> **Task item**: Copy all lines in the data that contain the string "SNAI".

◆ ◆ ◆ ◆

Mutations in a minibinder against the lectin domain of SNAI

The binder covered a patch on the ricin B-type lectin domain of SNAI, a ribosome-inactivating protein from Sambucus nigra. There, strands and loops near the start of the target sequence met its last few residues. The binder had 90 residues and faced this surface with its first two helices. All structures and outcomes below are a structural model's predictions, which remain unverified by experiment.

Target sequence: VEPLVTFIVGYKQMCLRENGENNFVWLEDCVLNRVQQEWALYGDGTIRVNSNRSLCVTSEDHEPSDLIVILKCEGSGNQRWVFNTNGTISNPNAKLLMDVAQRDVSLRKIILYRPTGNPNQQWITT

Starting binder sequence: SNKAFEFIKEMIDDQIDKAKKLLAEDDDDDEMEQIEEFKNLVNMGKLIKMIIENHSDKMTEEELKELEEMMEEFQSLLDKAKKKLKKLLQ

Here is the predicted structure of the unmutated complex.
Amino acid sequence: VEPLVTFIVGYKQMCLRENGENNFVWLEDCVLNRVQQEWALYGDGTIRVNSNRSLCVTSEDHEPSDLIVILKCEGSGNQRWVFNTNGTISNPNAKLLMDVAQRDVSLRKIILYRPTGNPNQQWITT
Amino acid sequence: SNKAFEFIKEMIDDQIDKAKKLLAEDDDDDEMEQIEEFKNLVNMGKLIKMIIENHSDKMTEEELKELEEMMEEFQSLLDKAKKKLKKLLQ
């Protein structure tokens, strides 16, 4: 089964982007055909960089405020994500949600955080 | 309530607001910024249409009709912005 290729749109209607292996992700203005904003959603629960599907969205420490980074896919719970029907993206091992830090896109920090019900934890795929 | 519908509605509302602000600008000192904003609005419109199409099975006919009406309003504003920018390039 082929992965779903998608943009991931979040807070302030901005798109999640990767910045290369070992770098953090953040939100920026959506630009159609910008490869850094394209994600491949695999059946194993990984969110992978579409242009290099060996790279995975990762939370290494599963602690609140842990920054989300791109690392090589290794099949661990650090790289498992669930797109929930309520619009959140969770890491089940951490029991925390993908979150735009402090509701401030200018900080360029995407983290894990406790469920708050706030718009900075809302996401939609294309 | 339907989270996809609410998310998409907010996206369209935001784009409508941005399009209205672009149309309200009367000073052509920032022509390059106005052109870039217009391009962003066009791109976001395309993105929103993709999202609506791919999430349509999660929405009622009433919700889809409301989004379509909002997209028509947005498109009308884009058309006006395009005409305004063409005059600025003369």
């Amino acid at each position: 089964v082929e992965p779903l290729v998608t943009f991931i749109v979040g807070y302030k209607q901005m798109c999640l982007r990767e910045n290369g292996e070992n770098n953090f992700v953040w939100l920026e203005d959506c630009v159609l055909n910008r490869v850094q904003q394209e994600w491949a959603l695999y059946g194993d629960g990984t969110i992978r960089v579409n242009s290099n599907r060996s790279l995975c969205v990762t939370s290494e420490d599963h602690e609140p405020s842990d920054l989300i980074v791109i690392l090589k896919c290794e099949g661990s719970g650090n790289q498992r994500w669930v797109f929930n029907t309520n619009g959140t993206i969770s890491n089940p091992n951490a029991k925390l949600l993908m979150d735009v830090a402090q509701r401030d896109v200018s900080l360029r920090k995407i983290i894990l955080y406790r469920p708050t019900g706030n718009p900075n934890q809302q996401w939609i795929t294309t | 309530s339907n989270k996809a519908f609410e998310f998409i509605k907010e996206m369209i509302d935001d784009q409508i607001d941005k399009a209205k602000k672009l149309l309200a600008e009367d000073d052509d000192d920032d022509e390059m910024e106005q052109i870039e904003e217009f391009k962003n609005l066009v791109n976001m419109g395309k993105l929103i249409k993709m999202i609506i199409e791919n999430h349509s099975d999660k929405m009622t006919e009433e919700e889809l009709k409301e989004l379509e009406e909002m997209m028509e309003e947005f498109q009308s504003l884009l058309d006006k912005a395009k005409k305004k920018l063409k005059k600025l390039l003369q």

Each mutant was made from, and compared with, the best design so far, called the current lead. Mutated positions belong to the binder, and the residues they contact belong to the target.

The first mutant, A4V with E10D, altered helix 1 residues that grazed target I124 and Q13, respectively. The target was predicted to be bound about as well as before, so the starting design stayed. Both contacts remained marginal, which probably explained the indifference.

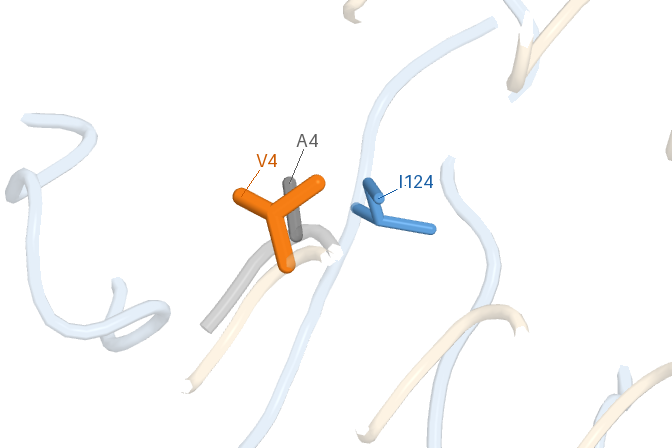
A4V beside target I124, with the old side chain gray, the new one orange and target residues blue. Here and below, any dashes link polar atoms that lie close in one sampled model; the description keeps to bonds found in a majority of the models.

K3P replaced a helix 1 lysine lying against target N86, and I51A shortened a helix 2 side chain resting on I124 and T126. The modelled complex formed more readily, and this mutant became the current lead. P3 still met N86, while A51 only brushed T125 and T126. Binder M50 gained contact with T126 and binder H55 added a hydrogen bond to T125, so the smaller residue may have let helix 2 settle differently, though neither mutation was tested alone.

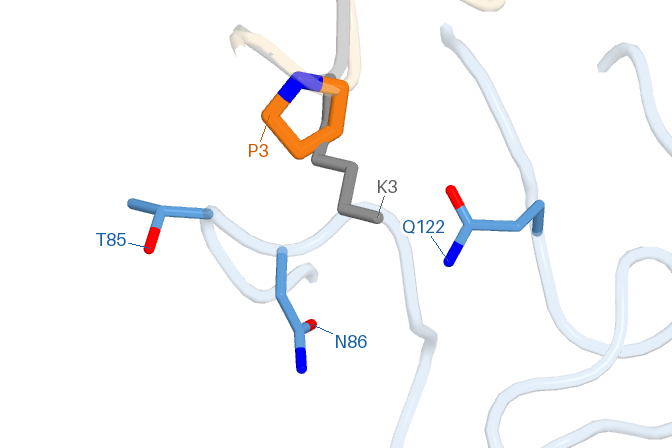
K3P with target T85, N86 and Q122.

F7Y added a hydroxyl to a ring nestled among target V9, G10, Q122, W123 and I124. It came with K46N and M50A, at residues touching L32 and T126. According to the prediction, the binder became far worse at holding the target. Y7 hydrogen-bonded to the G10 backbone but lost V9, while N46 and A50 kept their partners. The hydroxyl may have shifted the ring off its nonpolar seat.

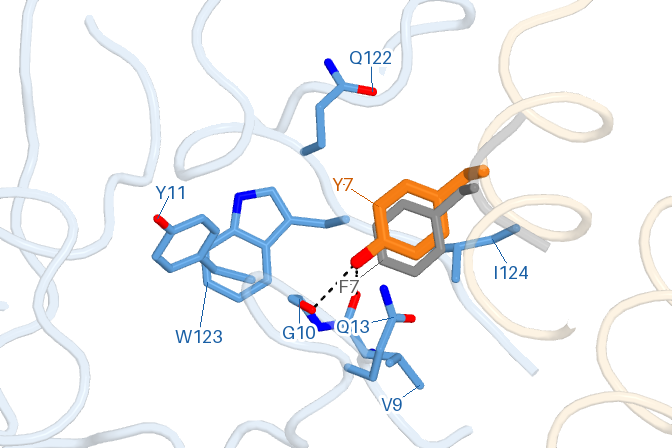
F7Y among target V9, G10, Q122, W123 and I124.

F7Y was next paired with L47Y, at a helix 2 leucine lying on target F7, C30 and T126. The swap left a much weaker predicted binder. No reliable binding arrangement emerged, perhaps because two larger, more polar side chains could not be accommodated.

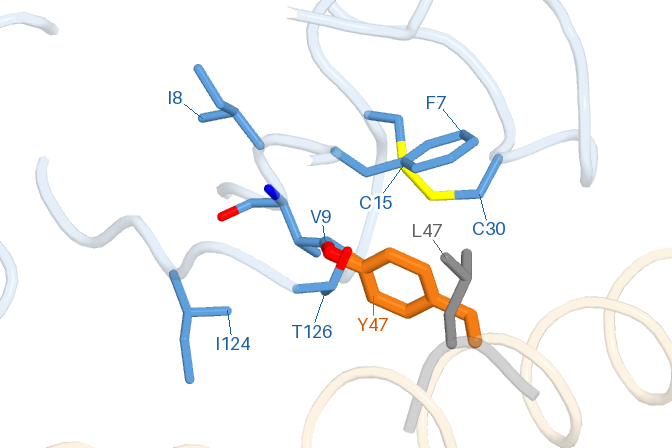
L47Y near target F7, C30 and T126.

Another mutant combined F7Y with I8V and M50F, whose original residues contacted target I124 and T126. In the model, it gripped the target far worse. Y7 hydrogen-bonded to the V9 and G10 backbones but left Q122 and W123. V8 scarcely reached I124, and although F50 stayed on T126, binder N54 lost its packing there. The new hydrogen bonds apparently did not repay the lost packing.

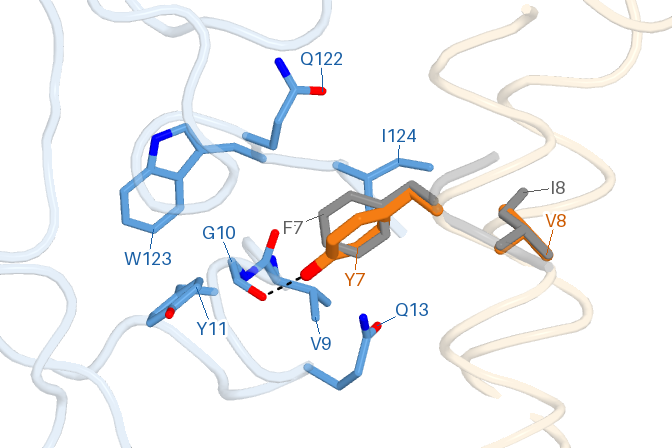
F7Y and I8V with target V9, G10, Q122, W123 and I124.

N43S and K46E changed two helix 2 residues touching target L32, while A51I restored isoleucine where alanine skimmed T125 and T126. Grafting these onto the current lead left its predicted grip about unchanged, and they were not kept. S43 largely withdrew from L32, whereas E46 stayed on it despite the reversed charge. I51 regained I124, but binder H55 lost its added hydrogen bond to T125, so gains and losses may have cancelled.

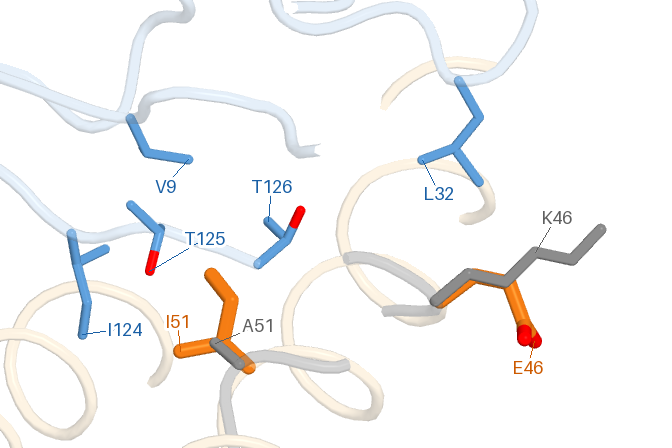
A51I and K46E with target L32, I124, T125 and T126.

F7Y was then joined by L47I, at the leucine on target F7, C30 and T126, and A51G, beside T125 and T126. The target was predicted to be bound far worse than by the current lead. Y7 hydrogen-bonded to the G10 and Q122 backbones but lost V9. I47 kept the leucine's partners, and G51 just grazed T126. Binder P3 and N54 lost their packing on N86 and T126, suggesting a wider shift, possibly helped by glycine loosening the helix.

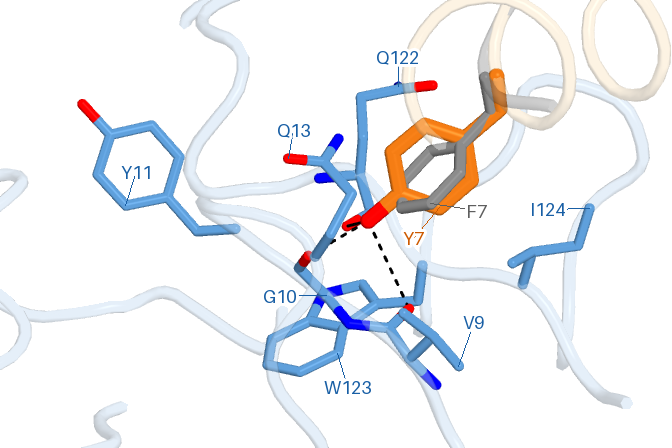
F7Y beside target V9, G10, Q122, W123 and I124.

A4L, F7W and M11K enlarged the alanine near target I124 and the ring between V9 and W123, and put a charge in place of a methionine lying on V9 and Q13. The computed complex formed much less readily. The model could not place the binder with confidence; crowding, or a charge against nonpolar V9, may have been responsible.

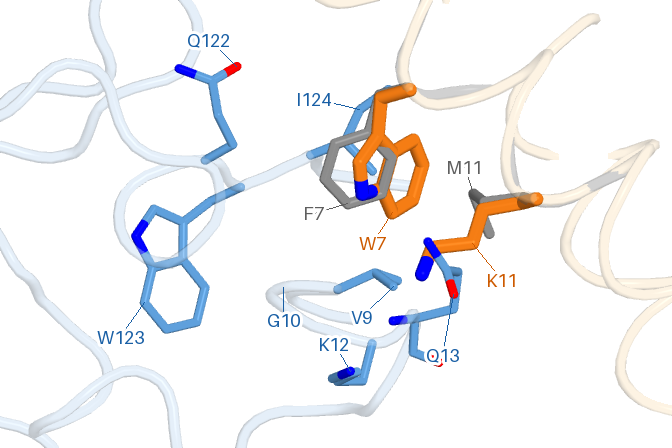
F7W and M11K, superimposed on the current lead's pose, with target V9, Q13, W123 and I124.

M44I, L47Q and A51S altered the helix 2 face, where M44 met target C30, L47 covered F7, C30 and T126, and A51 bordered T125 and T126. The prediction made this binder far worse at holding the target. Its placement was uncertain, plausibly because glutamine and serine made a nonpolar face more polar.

◆ ◆ ◆ ◆

> **Result of the exercise**:
Mutations in a minibinder against the lectin domain of SNAI
The binder covered a patch on the ricin B-type lectin domain of SNAI, a ribosome-inactivating protein from Sambucus nigra. There, strands and loops near the start of the target sequence met its last few residues. The binder had 90 residues and faced this surface with its first two helices. All structures and outcomes below are a structural model's predictions, which remain unverified by experiment.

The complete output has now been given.